Traditional and SIMPLE IRA owners must begin taking required minimum distributions (RMDs) by April 1 following the year that they reach RMD age. This date is called the required beginning date (RBD). Roth IRAs do not require RMDs. Although IRA owners get three extra months in the following year to take their first RMD, they still have to take all subsequent RMDs by December 31 each year. So if an IRA owner waits until the following year to take his first RMD, he will need to take two RMDs that year.

When an IRA owner dies, you’ll need to know if the decedent was taking RMDs. Sounds easy enough, but that age has changed three times since 2019. Before 2020, the RMD age was 70½. Between 2020 and 2022, the RMD age was 72. The RMD age changed again to 73 in 2023 and will change to age 75 in 2033.  

Here’s another way to look at it. For birth dates before July 1, 1949, RMDs were mandatory beginning in the year that the IRA owner reached age 70½. For birth dates on or after July 1, 1949, and on or before December 31, 1950, RMDs were mandatory beginning in the year that the IRA owner attained age 72. The SECURE Act of 2022 (SECURE 2.0) raised the RMD age to 73, for birth dates that occur on or after January 1, 1951, and on or before December 31, 1959. SECURE 2.0 also raised the RMD age to 75 beginning in 2033, for birth dates that occur on or after January 1, 1960.

NOTE: Due to a drafting error in the SECURE 2.0 Act, individuals born in 1959 have an RMD age of both 73 and 75. A technical correction by Congress will be needed. 

Year of Death

If an IRA owner dies before satisfying his RMD for the year, the beneficiary must take the remaining RMD amount by December 31 in the year of death. If there are multiple beneficiaries, then each beneficiary must take their portion of the RMD: one beneficiary cannot satisfy the entire RMD amount or the shortfall of another beneficiary.

Example: Jane Wilson, age 75, died on July 23, 2023. She had not taken $9,000 of her $12,000 RMD from her Traditional IRA for 2023. Her two adult children (Max and Jennifer) each inherited 50 percent of her IRA. As a result, Max and Jennifer must each take a $4,500 distribution by December 31, 2023.

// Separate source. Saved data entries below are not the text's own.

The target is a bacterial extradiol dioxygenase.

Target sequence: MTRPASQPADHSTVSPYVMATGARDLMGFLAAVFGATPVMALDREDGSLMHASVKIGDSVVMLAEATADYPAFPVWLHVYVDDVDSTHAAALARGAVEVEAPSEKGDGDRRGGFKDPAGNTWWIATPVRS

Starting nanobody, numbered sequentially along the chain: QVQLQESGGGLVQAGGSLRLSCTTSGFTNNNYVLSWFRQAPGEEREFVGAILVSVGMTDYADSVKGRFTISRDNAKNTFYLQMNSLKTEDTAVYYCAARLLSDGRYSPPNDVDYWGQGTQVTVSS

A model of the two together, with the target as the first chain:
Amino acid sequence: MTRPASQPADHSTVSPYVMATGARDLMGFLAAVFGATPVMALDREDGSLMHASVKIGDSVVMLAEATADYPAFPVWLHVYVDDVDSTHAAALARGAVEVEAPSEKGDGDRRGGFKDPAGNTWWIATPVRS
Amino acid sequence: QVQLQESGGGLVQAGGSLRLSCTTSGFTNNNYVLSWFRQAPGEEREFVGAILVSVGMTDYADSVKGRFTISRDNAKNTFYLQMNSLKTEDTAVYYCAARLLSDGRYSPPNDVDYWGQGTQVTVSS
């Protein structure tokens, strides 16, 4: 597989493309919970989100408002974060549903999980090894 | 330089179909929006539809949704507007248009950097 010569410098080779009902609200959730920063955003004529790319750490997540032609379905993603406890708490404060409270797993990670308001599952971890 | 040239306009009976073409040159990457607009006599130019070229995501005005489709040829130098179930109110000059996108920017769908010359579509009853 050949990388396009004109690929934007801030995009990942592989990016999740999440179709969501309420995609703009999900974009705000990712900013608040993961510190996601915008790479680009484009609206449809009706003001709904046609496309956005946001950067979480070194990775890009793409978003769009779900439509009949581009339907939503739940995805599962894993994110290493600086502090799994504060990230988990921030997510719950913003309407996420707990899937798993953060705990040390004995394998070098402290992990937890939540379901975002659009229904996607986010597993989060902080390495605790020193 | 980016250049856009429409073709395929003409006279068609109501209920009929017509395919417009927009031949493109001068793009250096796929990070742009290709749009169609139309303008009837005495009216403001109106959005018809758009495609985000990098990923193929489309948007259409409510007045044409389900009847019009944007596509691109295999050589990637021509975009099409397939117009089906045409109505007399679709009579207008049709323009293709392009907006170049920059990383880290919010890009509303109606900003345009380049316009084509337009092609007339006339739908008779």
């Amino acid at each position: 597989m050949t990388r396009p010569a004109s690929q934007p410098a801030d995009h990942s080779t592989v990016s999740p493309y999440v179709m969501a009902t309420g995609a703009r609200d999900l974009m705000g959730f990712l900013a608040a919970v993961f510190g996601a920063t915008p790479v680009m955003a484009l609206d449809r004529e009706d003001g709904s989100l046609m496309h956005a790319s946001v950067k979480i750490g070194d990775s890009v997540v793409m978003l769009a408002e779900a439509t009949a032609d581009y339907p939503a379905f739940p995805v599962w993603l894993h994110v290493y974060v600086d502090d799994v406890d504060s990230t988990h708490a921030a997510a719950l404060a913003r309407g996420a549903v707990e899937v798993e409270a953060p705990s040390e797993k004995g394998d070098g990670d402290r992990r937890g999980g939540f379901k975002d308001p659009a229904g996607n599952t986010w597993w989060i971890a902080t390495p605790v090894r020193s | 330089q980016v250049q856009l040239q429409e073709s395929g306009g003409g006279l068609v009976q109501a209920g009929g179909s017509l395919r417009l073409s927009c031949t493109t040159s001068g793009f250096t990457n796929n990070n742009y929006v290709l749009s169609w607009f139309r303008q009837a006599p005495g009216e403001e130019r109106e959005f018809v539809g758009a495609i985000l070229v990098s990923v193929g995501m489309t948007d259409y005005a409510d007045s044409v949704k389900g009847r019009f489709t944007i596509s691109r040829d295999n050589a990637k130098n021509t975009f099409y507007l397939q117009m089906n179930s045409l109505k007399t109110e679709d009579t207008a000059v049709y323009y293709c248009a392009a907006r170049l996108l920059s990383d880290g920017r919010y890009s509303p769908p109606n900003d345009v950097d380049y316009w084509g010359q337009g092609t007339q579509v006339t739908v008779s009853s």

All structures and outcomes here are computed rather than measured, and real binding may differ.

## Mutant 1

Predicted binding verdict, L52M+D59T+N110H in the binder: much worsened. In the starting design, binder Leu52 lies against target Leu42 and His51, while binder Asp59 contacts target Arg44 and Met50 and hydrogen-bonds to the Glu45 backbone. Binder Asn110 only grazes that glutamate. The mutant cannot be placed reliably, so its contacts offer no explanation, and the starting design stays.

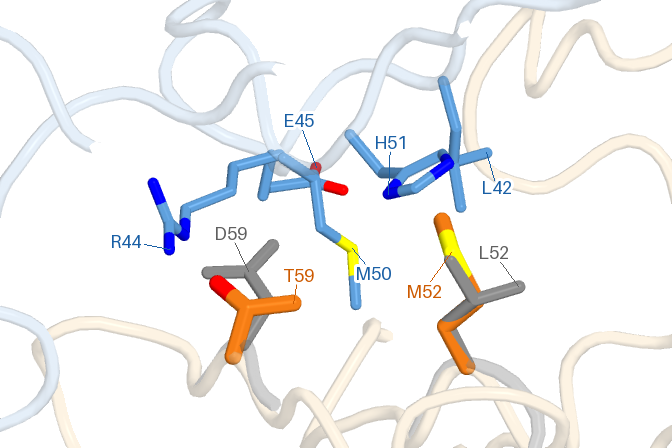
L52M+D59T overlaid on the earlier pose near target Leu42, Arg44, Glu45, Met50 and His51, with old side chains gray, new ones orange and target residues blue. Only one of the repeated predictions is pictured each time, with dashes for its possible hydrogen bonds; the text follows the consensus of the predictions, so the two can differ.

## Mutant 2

NOTE: The proposed RMD regulations automatically waive the excess accumulation penalty tax as long as the beneficiary satisfies the year-of-death RMD by their tax return due date, including extensions.

If the IRA owner had set up scheduled payments, your financial organization must stop these payments after you are notified that the IRA owner has died. The beneficiaries are considered owners of the assets at the point of death, and distributions after death must be paid to the beneficiaries.

Excess Accumulation Penalty Tax

If an IRA owner or beneficiary fails to timely distribute an RMD in the year of death, they are subject to an IRS excess accumulation penalty tax on the amount that should have been taken. SECURE 2.0 reduced this penalty tax from 50 percent to 25 percent. If the failure is corrected in a timely manner, the penalty tax is further reduced from 25 percent to 10 percent.

If an IRA owner did satisfy the year-of-death RMD before death, then most beneficiaries don’t need to take a required distribution until the following year, depending on the beneficiary distribution options available to them, which is based on many factors. However, at some point all beneficiaries will need to take mandatory distributions and making your beneficiaries aware of the RMD rules up front not only provides good customer service, but also helps them avoid a penalty tax.

To help your IRA owners and beneficiaries better understand RMD rules, refer them to IRS Publication 590-B, Distributions from Individual Retirement Arrangements (IRAs).